Several Asian cultures, including that of the Andaman Islands, believe that humanity emerged from a bamboo stem. Malaysian legends include the story of a man who dreams of a beautiful woman while sleeping under a bamboo plant; he wakes up and breaks the bamboo stem, discovering the woman inside. In the Philippines, bamboo crosses are used as a good luck charm by farmers. In Japan, a bamboo forest sometimes surrounds a Shinto shrine as part of a sacred barrier against evils. Also, bamboo is considered second in the rank in the order of "Matsu (pine wood), Take (bamboo), Ume (sometimes translated as apricot or plum)" and this order is used when ordering a sushi course or getting a room in a traditional Ryokan inn. Hawaiian bamboo ('ohe) is a kinolau or body form of the Polynesian creator god Kane.

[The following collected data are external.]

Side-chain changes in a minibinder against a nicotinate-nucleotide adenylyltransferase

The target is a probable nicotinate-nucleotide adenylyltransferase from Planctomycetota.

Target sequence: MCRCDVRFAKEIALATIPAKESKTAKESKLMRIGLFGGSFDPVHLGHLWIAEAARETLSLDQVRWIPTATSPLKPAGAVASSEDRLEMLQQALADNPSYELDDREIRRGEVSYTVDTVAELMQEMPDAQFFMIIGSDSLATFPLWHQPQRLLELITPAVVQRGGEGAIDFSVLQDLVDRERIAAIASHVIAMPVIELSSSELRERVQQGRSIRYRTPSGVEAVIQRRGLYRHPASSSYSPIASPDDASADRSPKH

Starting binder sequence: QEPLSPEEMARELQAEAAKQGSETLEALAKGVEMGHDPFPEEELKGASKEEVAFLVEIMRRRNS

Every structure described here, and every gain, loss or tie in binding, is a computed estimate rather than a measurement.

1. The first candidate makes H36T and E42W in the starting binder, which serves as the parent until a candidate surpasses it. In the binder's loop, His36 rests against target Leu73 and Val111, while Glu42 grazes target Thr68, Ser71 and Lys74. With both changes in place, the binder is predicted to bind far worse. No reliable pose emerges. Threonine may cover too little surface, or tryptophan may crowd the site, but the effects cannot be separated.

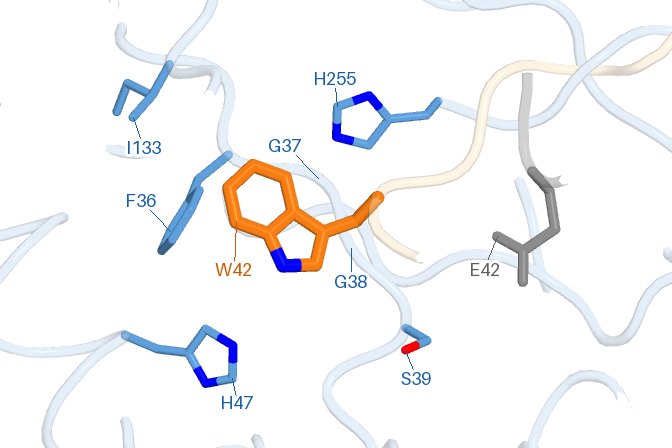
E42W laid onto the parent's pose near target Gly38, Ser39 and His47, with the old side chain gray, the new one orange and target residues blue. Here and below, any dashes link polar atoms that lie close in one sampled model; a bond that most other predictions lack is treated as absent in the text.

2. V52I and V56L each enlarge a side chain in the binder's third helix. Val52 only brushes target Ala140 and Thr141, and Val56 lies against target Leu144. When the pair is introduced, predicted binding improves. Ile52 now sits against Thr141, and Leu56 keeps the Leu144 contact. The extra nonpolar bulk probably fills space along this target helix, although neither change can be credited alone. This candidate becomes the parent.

In Chinese culture, the bamboo (竹), along with mei (梅, the same tree as Japanese ume), orchids (蘭), and chrysanthemum (菊) are all held in high esteem and are collectively referred as the "the four of great nobility" (四君子). Each plant represents a particular aspect of a noble person in Confucian ideology. The four plants are commonly mentioned together as "mei2 lan2 zhu2 ju2" (梅蘭竹菊).